ズッシリとした重さとシルキーなツヤ消し黒塗装は、Artライン登場以前のシグマ高級レンズの趣である。質量は1,150gと、キヤノン「EF MACRO 100mm F2.8L IS」(625g)や、シグマ「MACRO 105mm F2.8 EX DG OS HSM」(725g)と比べるとかなり重いが、意外にコンパクトなので、中身が詰まっている印象だ。持った感じのバランスはよい。

フォーカスリングはとても幅が広く、ゴムの指掛かりが良好、適度なトルクと、回しやすい。AFで使う場面が多いとしても、マニュアル時の回しやすさは大変重要だ。また、HSM(超音波モーター)で駆動されるAFは静粛で速く、手ぶれ補正のOS(Optical Stabilizer)もよく機能する。しっかりした三脚台座は、締めるのも外すのもワンタッチだ。

ソフトなボケ味はポートレイトにも最適。作例は絞り開放で撮っているが、まつげはシャープに、肌はなだらかに、髪の毛や肩の輪郭は優しく背景に溶けていく感じで描写できた
1/50秒・f2.8・ISO800
モデル:熊乃あい

三脚を構えて絞り込んでも非常にシャープだ
1.3秒・f22・ISO400

この一本がカメラバッグに加わるなら……

望遠マクロの性能と使い勝手がもっとも生きるのは、昆虫や小動物の撮影だろう(もちろん花や植物も)。「SIGMA APO MACRO 150mm F2.8 EX DG OS HSM」はレンズ前17.5cmで等倍になり、小さな昆虫でも余裕のワーキングディスタンスが取れ、被写体が逃げにくい。動物園など被写体に近づけない場合も重宝し、優秀な手ぶれ補正によって、手持ちでも不安感はない。

1/2500秒・f3.5・ISO200

1/1250秒・f5.6・ISO400

1/1000秒・f3.5・ISO400

1/100秒・f5.6・ISO800

美しいボケ味も望遠マクロの魅力だが、「SIGMA APO MACRO 150mm F2.8 EX DG OS HSM」は9枚羽円形絞りを採用していることもあり、前も後ろも素直でソフトなボケ味だ。

マクロ6 1/800秒・f2.8・ISO100

マクロ7 1/200秒・f5.6・ISO200

ピントが決まりさえすれば(マクロ撮影では往々にして難しかったりもする)、優れた解像感、ボケ味は素直でなめらか。
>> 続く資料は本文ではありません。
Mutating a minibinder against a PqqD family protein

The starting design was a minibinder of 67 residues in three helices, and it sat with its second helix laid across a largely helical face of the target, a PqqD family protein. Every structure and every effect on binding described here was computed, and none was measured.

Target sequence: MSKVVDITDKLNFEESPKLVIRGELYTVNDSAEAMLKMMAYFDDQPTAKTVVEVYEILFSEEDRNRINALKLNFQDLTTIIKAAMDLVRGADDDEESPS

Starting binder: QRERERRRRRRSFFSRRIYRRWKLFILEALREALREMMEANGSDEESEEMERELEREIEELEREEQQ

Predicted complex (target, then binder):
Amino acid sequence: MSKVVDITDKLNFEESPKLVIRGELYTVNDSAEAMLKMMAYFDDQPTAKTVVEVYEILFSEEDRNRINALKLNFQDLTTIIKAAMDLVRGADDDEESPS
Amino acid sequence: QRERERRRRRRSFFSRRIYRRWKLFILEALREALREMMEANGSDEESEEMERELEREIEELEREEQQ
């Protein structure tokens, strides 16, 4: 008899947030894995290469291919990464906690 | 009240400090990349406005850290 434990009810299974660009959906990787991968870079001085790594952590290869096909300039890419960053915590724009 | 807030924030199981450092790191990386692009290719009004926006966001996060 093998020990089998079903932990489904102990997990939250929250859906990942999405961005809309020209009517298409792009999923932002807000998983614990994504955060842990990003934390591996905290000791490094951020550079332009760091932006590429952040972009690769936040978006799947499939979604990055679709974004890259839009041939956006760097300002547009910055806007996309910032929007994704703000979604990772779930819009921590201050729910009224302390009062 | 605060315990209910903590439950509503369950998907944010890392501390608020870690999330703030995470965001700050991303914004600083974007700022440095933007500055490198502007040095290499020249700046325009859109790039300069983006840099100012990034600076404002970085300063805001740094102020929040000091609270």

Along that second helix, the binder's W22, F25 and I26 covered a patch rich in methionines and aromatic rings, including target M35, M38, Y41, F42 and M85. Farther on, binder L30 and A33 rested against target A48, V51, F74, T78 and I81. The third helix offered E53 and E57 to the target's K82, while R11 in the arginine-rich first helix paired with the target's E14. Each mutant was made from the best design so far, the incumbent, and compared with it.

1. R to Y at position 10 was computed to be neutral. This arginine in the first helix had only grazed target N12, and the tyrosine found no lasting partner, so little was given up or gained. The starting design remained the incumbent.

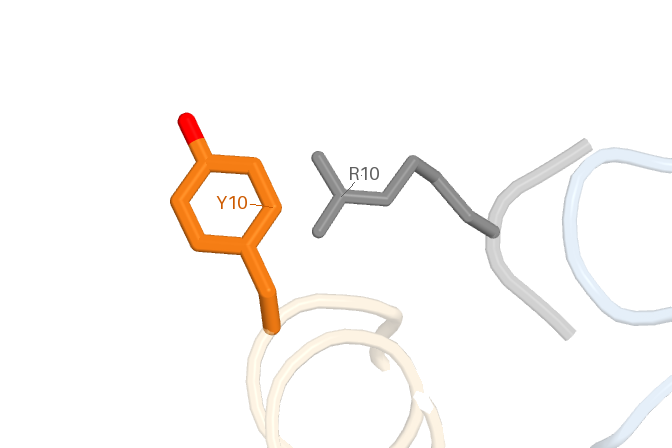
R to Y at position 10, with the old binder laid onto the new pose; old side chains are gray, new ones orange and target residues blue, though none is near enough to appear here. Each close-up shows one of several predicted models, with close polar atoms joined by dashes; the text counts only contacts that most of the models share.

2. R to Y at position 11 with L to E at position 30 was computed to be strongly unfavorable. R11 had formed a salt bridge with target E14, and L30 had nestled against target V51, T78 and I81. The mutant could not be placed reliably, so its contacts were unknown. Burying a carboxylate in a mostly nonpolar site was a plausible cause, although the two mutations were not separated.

一言でいうと非常に使い出のある高性能レンズだ。それなりの大きさと重さがあるため、気軽に持ち歩いたり、テーブルトップの小物や料理を撮ったりには向かないし、画角が狭いのでポートレイトを撮るのも距離が必要となる。しかし、この一本がカメラバッグに加わるなら、大きさや重さ以上に写真の可能性が広がることは間違いない。